Creamy beef and mushroom cavatappi: a 40-minute, family-friendly pasta with cheddar and cream. Simple steps, easy swaps, and make-ahead tips.
This creamy beef and mushroom cavatappi is a simple, hearty pasta perfect for weeknight dinners or casual family meals. It suits cooks who want a straightforward, comforting dish with easy ingredient swaps and clear steps.
This creamy beef and mushroom cavatappi is a simple, hearty pasta perfect for weeknight dinners or casual family meals. It suits cooks who want a straightforward, comforting dish with easy ingredient swaps and clear steps.
A comforting one-pan creamy beef and mushroom pasta ready in about 40 minutes.
Ingredients (serves 4–6): 500 g beef mince, 250 g sliced mushrooms, 150 g grated cheddar, 350 g cavatappi, 1 tbsp olive oil, 1 medium onion (chopped), 2 cloves garlic (minced), 2 tbsp tomato paste, 200 ml beef stock, 100 ml double cream, 1 tsp dried oregano, 1 tsp salt, 1/2 tsp black pepper, 1 tbsp butter, plus extra pasta water as needed.
Cook pasta in salted boiling water until al dente; reserve ~100 ml pasta water and drain.
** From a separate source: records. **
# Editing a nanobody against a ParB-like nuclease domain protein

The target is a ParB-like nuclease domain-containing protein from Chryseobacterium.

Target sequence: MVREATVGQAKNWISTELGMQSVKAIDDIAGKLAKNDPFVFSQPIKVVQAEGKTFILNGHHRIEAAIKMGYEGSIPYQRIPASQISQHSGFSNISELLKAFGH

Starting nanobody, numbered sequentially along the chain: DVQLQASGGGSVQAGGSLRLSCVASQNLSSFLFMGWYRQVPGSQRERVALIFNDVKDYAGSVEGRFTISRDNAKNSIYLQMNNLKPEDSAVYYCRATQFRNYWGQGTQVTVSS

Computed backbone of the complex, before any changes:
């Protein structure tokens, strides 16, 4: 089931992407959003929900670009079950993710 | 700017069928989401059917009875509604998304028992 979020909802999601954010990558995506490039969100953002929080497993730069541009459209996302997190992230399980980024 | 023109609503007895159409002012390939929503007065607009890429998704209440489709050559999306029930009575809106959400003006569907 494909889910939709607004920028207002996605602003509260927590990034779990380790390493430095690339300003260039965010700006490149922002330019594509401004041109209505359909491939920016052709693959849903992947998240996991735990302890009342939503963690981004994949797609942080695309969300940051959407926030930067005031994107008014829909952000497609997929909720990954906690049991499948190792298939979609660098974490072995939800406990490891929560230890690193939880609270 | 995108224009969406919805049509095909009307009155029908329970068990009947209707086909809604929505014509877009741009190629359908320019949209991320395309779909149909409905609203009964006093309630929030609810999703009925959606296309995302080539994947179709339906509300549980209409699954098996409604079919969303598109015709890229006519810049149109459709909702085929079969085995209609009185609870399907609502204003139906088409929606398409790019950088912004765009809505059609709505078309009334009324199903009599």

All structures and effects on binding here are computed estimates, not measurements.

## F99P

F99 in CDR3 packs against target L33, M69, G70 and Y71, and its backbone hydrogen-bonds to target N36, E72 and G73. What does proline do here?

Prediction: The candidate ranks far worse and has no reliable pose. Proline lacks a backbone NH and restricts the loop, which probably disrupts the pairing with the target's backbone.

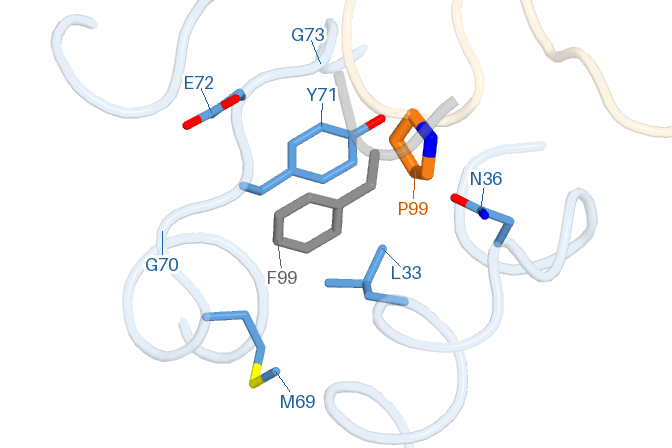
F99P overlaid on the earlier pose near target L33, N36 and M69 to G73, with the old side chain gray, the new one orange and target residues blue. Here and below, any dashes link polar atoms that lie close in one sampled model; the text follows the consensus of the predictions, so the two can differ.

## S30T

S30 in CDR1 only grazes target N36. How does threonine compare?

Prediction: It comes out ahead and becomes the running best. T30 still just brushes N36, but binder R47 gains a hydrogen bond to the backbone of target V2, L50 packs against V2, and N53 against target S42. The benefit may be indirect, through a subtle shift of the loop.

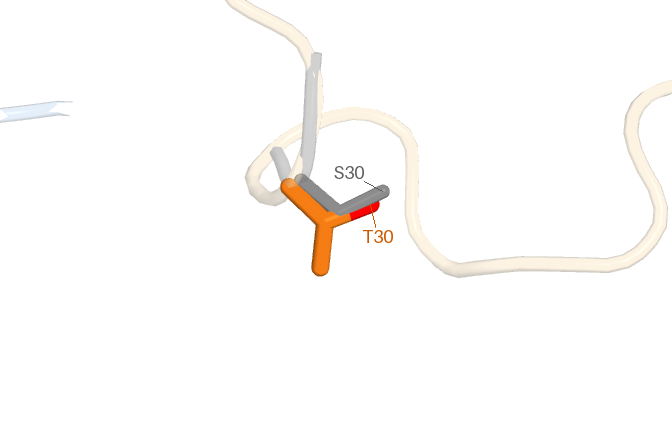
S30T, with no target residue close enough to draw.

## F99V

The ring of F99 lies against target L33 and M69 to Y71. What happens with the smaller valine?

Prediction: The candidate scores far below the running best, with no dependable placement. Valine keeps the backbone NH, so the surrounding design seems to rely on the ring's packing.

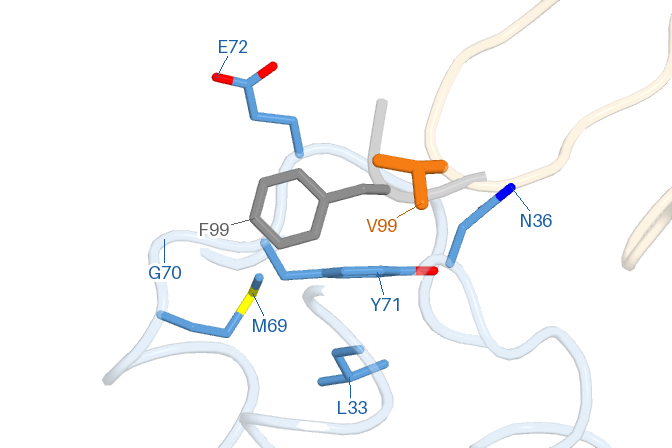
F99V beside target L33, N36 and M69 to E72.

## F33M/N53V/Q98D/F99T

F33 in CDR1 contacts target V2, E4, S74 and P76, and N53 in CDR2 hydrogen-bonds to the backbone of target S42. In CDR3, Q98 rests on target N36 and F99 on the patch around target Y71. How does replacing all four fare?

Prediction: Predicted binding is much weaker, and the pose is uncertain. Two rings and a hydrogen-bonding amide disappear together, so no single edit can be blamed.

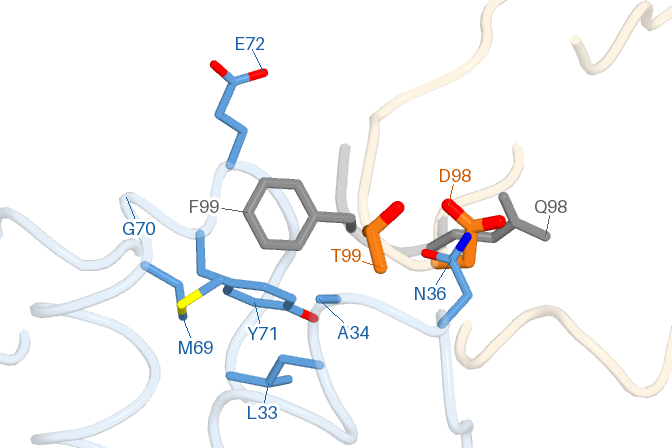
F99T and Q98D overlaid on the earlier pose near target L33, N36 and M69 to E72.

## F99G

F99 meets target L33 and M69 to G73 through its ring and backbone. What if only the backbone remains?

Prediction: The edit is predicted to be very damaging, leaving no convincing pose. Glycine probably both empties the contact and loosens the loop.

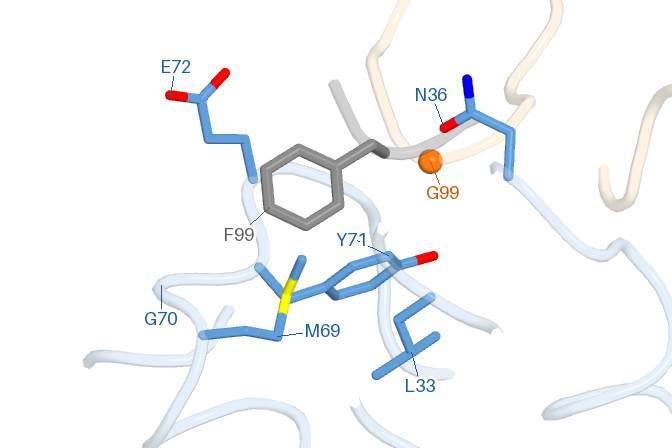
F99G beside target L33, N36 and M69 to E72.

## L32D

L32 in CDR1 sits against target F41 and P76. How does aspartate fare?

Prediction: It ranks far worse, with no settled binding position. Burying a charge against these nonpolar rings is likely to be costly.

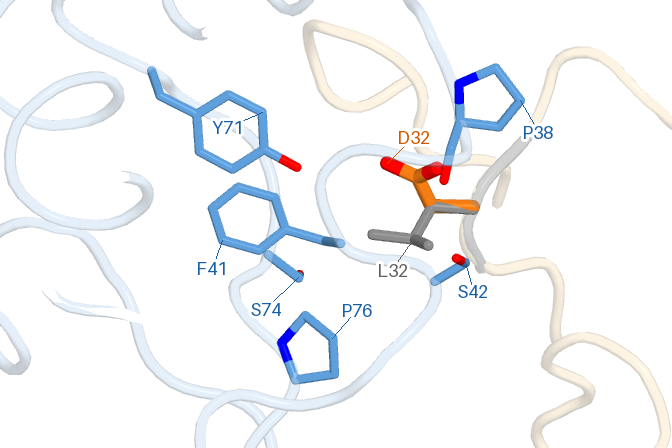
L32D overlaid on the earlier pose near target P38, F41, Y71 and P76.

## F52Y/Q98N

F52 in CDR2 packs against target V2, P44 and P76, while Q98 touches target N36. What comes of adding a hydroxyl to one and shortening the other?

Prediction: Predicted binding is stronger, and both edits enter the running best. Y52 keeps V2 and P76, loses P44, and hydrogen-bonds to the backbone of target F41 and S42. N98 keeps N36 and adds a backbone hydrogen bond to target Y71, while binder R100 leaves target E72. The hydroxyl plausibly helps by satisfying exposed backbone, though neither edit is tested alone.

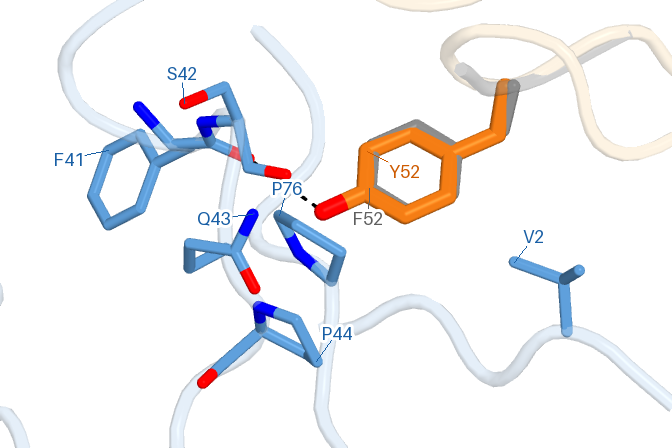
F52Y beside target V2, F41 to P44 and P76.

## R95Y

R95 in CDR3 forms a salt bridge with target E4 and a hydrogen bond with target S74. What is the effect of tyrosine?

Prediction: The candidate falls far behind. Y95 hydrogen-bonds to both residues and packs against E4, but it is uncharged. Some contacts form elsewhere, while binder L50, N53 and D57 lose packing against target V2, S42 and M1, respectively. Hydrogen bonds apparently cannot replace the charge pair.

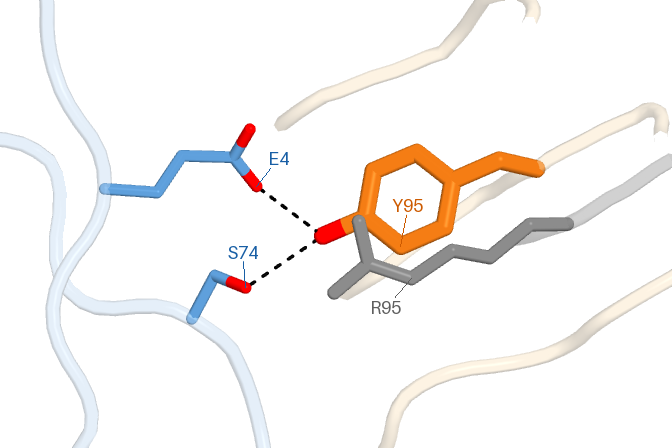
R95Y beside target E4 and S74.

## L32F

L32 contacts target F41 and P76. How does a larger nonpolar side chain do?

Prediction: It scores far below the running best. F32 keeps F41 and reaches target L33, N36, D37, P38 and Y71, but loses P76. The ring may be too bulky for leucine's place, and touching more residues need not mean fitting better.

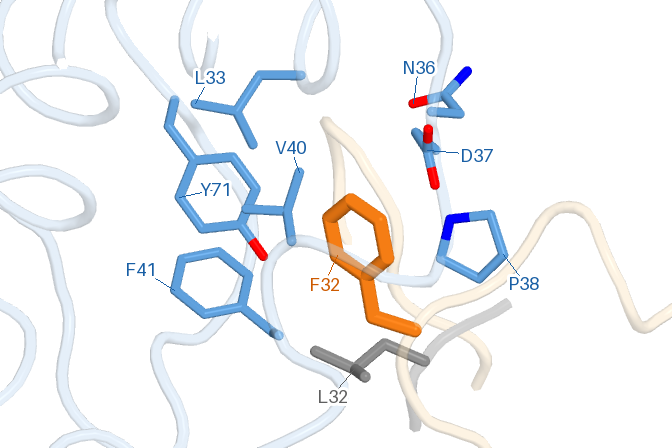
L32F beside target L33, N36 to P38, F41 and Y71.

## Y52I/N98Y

Sauté onion in oil over medium-high heat until softened, add garlic for 30 seconds. Brown the beef, then add mushrooms and cook until they brown. Stir in tomato paste and cook 1–2 minutes, add beef stock and seasonings, then reduce heat. Pour in cream and simmer 3–4 minutes to thicken. Add pasta, toss with reserved water to adjust consistency, then stir in cheddar and butter until smooth. Rest 1–2 minutes and serve.
Tips: Don’t overcook the pasta—finish in the sauce for best texture. For deeper flavor, brown the beef well and deglaze with stock. Variations: add spinach at the end, a splash of white wine with the stock, or top with breadcrumbs and grill briefly.